We start with a classical example: tossing a coin. If you have one, take it in your hands, look at it, and answer a question: what outcome will you have if you toss it? Toss it once and, let’s say, it ended up showing heads. Can you predict the outcome of the next toss based on this observation? What if you toss it again and end up with tails? Would that change your prediction for the next toss?

What we could do in this situation to predict future outcomes is to write down the results of tosses as zeroes (for heads) and ones (for tails). We will then have a set of observations of a style:

1 0 0 1 0 1 1 1 0 1

If we then take the mean of this series, we will see that the expected outcome based on our sample is 0.6. We would call this value the empirical probability. If we continue this experiment for many times, this probability (in the case of a fair coin) will be equal to 0.5, meaning that in the 50% of the cases the coin will show heads and in the other 50% it will be tails. Note that this does not tell us anything about each specific outcome, but only demonstrates what happens on average, when we repeat the experiment many times.

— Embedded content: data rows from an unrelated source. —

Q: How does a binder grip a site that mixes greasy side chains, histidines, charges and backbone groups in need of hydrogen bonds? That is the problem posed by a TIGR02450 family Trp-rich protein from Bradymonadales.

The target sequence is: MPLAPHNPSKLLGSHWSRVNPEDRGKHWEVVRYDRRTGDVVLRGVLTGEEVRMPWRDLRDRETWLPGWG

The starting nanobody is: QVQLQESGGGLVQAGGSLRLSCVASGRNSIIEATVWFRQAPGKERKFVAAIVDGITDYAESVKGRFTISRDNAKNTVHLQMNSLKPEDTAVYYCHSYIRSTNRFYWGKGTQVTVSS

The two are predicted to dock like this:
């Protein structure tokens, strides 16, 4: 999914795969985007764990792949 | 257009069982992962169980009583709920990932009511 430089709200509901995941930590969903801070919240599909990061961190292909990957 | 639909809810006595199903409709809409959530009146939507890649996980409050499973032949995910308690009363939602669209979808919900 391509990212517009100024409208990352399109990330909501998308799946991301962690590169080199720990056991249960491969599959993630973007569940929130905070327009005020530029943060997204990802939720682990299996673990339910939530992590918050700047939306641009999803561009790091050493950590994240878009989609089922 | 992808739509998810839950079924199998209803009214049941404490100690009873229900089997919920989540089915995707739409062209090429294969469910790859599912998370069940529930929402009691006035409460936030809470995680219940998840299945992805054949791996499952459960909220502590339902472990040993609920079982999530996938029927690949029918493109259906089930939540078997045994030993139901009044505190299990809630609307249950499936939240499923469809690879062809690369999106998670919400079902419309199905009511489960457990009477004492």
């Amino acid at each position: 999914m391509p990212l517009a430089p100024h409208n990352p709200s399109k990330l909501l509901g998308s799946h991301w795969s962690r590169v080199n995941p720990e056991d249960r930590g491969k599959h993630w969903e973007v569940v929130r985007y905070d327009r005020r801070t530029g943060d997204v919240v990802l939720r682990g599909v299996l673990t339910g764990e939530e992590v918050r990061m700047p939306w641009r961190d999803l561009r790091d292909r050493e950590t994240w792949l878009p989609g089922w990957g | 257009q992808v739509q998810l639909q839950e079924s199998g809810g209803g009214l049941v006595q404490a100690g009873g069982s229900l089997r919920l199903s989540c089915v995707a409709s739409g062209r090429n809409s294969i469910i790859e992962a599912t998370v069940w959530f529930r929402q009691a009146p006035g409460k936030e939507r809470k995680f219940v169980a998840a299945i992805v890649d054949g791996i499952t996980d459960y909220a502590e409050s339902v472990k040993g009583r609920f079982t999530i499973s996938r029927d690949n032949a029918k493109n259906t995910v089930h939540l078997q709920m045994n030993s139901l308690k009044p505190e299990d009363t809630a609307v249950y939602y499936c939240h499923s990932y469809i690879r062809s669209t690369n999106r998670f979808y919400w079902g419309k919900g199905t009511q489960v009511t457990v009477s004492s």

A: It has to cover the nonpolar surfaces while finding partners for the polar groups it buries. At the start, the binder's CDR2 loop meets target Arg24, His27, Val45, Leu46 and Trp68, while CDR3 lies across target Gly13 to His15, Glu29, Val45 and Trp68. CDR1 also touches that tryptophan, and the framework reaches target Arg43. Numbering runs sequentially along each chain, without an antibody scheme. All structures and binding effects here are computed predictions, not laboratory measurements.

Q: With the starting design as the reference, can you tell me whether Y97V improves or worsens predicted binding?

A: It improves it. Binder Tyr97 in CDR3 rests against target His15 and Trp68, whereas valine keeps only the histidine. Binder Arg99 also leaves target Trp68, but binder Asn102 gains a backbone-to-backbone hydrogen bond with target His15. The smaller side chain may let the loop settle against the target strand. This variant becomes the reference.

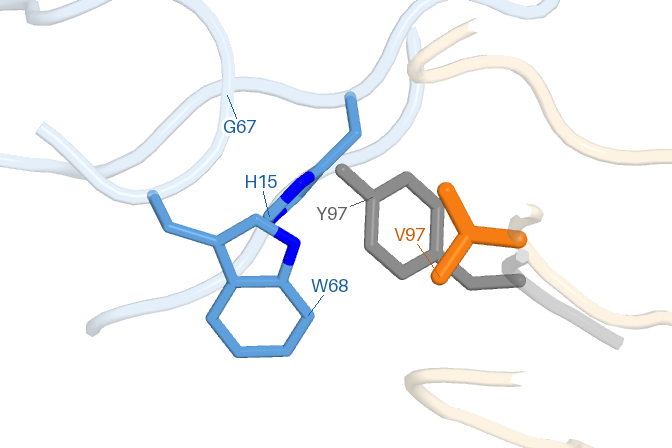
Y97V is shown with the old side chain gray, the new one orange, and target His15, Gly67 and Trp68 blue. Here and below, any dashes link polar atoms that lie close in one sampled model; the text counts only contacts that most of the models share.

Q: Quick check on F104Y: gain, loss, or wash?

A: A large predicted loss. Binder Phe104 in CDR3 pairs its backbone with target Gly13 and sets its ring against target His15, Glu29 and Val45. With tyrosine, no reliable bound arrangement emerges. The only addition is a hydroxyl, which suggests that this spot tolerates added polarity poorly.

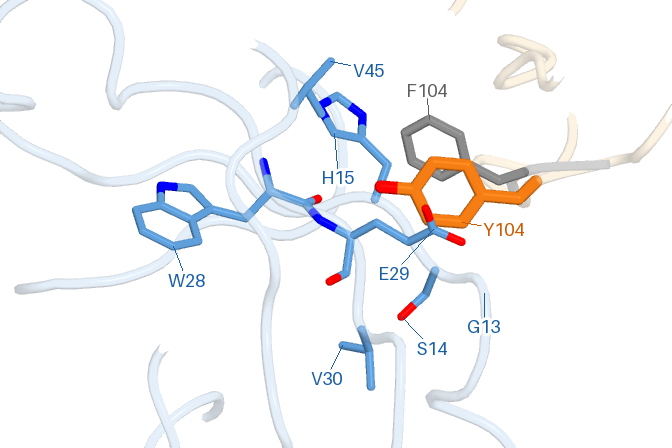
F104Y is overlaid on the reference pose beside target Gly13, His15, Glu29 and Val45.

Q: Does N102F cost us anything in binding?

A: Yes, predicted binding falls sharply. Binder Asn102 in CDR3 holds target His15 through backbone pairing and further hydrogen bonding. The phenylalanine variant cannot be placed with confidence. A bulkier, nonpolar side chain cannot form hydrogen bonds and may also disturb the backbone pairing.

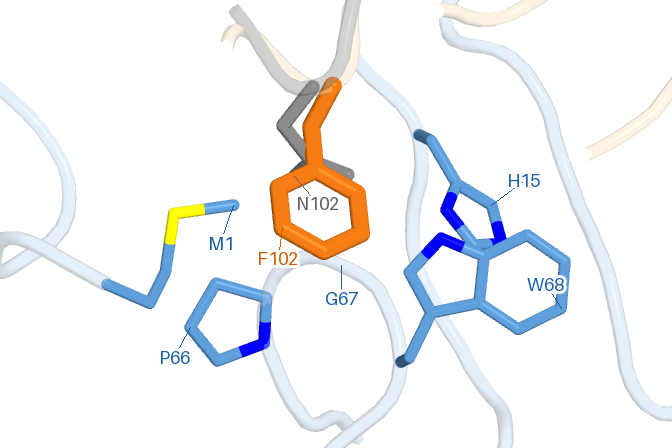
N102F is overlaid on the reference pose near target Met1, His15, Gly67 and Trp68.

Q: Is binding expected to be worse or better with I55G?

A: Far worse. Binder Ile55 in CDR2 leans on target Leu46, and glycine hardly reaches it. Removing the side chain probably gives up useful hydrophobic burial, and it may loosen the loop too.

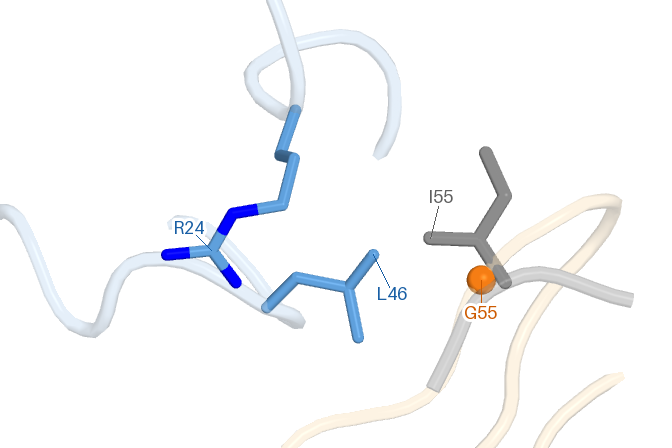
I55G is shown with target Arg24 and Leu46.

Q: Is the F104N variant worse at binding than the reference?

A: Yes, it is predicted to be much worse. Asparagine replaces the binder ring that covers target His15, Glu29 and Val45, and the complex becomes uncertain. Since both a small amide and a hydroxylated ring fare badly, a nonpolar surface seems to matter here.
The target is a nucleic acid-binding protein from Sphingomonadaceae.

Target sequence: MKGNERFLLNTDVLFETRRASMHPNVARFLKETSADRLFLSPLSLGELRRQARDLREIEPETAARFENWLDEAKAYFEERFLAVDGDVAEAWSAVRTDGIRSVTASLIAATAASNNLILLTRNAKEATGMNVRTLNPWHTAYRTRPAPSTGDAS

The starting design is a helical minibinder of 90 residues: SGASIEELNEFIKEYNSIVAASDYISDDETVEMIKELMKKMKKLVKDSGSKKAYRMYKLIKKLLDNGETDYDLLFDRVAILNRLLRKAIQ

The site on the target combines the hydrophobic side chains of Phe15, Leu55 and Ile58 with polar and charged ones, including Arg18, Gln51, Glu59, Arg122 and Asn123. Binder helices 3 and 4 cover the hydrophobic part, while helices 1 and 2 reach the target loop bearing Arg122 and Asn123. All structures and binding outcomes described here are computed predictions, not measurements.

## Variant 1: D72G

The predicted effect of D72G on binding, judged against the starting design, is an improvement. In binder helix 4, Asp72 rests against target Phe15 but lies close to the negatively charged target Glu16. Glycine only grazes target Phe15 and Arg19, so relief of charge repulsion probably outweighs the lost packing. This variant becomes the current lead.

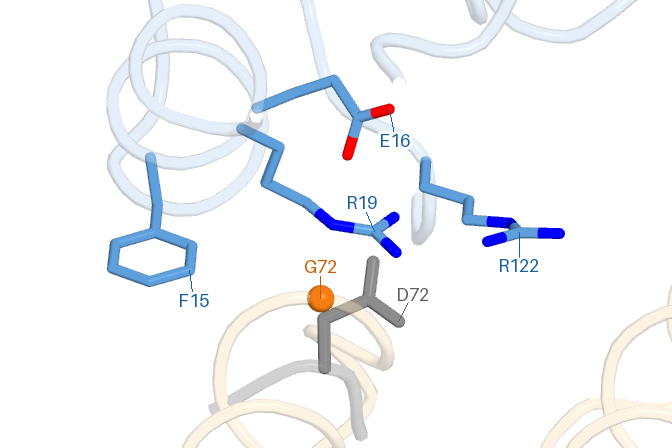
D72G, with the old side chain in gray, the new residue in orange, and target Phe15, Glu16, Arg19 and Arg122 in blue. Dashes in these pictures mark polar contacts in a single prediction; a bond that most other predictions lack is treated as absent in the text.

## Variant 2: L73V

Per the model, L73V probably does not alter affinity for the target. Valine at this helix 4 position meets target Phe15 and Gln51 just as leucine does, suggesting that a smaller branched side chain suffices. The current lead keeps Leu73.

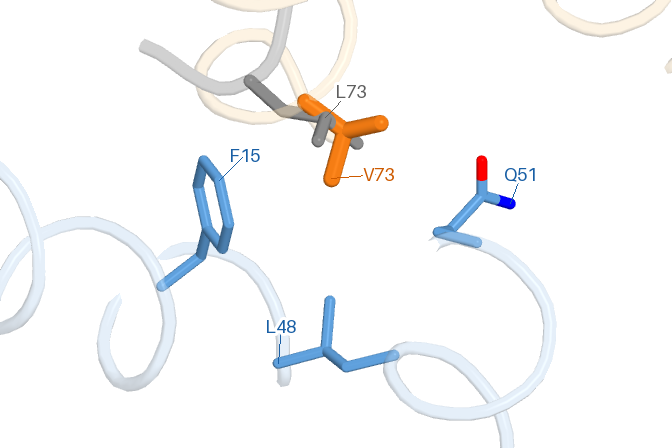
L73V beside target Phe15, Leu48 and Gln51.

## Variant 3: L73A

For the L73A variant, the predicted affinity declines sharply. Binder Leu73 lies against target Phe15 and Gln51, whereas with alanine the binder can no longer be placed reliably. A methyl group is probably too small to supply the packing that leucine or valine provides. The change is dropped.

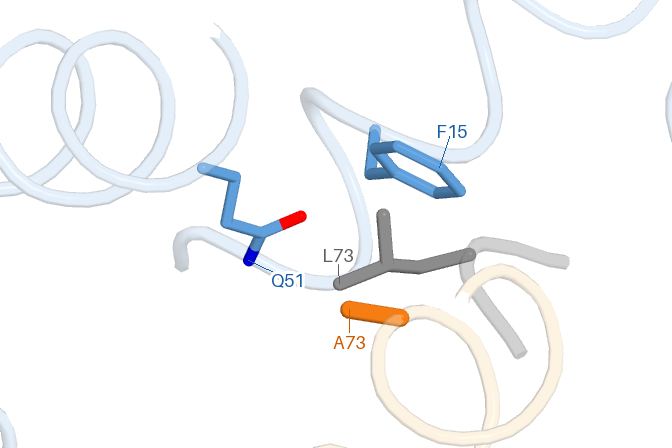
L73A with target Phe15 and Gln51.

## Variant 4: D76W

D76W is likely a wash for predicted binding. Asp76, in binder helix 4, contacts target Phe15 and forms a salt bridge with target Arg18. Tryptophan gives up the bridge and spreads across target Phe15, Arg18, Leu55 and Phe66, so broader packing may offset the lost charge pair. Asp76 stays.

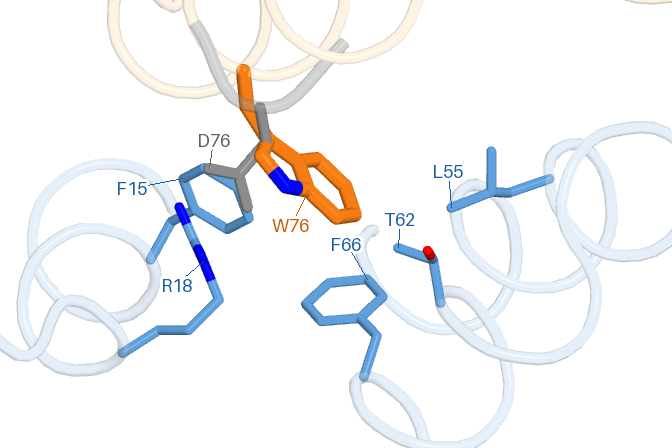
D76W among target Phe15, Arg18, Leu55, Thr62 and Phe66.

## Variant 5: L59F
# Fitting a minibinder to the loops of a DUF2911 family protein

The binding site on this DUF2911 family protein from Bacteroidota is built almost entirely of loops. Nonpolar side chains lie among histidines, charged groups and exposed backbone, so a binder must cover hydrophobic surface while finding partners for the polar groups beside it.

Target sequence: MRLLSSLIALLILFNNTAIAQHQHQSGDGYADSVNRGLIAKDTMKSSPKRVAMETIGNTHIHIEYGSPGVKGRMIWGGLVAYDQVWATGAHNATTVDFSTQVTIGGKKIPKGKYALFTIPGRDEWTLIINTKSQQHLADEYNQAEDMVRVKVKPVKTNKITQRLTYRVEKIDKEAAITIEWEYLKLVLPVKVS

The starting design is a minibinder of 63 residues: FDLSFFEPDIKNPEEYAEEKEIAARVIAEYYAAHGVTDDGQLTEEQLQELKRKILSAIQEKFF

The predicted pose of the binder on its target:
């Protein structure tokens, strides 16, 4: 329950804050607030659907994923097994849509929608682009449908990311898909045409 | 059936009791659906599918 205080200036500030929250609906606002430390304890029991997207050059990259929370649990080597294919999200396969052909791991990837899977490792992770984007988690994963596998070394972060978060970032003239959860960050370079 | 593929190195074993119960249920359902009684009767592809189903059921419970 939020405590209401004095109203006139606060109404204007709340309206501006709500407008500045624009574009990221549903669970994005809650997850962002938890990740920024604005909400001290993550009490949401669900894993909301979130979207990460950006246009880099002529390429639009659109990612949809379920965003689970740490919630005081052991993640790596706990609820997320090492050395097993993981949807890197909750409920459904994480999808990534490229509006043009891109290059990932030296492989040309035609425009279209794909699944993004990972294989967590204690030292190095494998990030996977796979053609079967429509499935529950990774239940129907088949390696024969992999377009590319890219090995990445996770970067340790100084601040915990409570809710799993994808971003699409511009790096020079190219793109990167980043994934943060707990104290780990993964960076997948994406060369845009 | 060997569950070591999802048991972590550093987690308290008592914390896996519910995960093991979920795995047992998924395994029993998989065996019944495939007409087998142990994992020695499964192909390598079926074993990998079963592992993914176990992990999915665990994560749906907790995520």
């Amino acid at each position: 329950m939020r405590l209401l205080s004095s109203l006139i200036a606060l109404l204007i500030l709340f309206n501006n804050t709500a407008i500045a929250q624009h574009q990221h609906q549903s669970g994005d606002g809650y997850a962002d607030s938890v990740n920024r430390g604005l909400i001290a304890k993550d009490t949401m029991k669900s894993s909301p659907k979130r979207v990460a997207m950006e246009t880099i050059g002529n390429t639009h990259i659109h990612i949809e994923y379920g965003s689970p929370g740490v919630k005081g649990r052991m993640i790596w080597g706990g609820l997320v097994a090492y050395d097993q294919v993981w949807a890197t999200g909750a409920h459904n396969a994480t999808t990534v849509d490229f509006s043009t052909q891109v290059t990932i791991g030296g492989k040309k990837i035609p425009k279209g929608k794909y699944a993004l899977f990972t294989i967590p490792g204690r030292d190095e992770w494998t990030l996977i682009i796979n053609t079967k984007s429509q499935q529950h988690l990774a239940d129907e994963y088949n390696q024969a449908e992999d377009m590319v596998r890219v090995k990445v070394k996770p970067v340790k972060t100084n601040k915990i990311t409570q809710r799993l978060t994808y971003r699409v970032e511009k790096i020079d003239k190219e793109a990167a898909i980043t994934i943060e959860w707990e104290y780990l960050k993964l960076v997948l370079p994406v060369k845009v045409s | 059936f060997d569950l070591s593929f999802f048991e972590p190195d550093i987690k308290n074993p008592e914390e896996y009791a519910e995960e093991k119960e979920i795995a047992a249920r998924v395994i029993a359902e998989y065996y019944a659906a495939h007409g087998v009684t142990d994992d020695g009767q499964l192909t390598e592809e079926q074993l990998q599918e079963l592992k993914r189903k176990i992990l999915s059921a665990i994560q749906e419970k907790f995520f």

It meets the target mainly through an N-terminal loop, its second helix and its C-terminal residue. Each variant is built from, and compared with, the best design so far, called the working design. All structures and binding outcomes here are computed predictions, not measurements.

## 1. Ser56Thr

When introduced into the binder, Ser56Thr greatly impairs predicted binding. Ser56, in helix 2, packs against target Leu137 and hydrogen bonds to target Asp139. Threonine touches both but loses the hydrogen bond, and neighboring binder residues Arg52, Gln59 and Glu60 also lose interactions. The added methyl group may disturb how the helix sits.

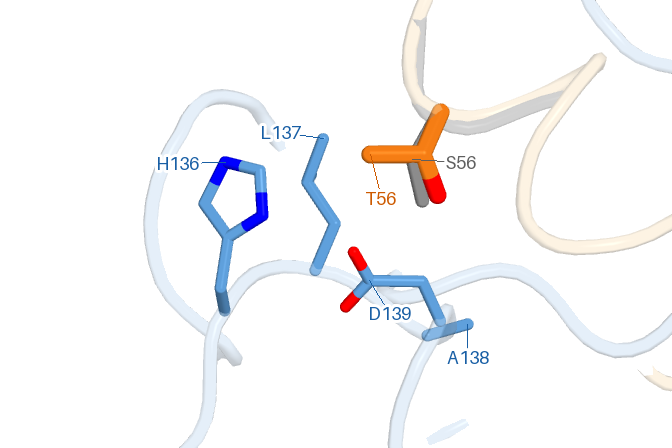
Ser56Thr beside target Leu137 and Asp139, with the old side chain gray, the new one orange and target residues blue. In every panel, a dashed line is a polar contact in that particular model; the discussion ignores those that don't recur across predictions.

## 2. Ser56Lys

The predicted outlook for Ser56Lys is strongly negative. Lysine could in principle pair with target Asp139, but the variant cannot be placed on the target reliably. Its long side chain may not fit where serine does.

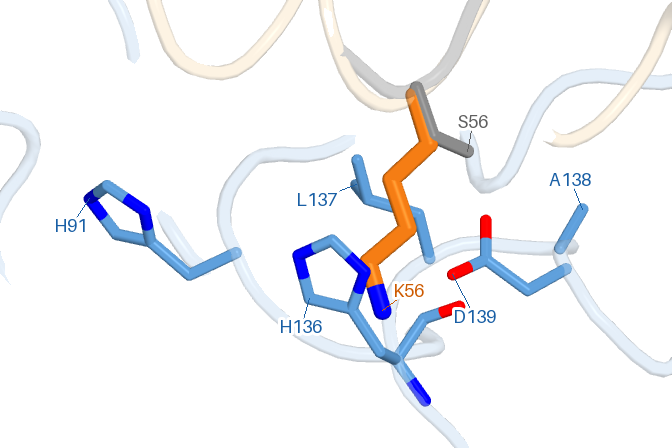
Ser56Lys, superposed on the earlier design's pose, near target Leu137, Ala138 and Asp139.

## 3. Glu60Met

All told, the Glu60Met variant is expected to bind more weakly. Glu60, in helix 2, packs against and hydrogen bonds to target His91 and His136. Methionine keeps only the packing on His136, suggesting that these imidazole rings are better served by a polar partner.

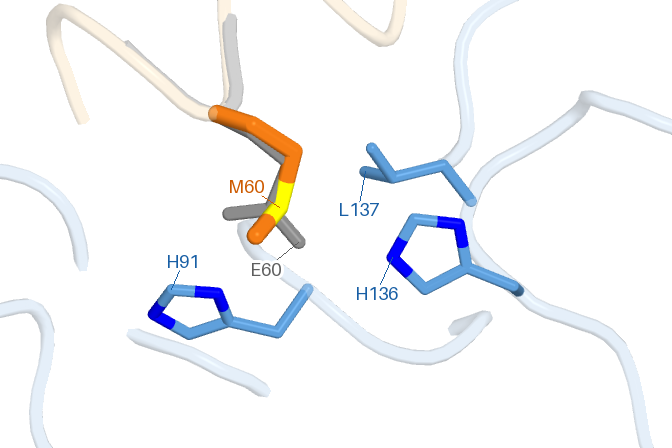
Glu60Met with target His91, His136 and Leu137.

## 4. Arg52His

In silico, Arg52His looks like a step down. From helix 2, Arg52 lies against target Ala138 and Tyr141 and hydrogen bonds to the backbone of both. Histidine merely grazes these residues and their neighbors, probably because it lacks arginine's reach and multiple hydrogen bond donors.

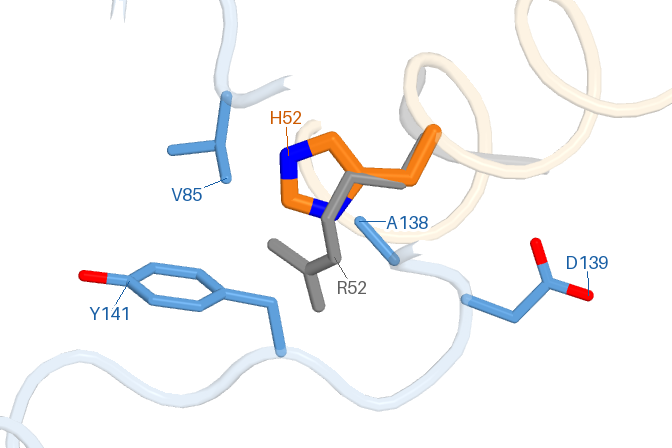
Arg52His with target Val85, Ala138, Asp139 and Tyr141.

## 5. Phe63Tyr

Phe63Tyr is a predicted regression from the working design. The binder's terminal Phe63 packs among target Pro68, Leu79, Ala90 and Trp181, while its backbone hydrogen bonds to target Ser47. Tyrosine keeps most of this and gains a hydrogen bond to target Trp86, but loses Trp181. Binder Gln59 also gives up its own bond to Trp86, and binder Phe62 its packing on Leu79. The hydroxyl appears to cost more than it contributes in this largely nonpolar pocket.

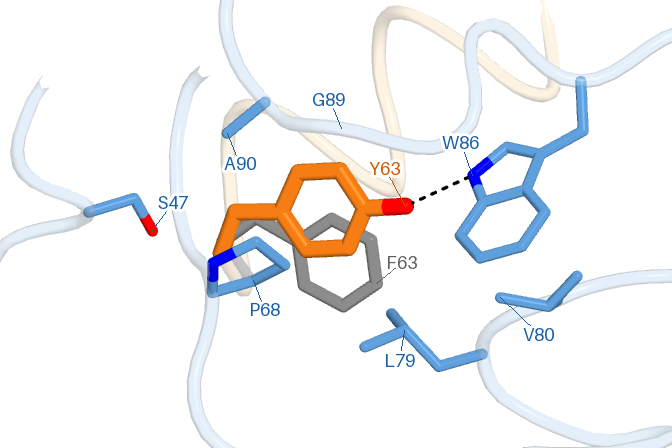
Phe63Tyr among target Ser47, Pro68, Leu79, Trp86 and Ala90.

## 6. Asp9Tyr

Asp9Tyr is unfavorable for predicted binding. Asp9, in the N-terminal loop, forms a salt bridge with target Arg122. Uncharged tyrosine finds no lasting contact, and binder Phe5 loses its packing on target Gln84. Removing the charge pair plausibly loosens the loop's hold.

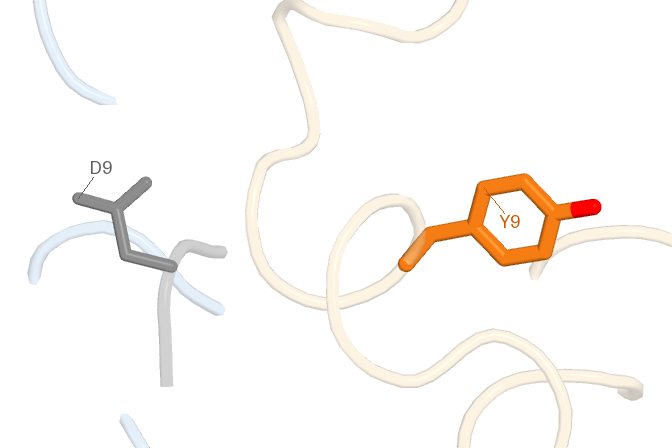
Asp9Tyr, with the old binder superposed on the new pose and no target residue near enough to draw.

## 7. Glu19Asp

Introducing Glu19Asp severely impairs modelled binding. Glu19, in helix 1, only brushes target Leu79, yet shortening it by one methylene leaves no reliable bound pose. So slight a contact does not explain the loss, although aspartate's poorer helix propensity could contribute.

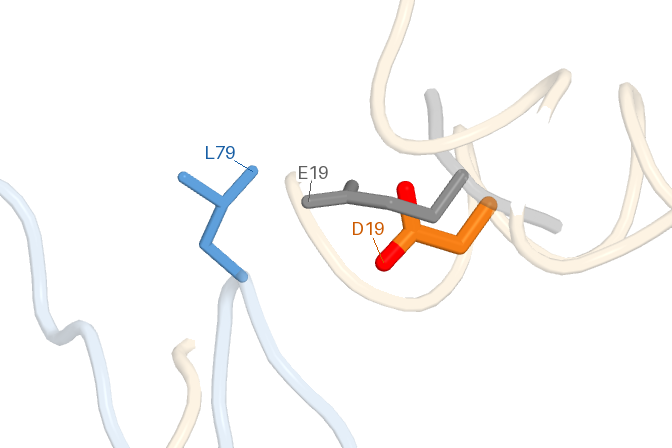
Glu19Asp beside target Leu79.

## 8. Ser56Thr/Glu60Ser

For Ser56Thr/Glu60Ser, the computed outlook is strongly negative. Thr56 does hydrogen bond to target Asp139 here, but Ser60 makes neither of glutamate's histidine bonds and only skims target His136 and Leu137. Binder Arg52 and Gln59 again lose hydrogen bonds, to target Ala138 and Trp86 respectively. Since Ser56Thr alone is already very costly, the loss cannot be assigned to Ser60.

Definition 3.1 Probability is the measure of how likely an event is expected to occur if we observe it many times.

This definition means that we cannot tell what the next outcome of the experiment will be (whether the coin flip will result in heads or tails). We can rather say what will happen on average if the experiment is repeated many times. By definition, the probability lies between 0 and 1, where 0 means that the event will not occur and 1 implies that it will always occur.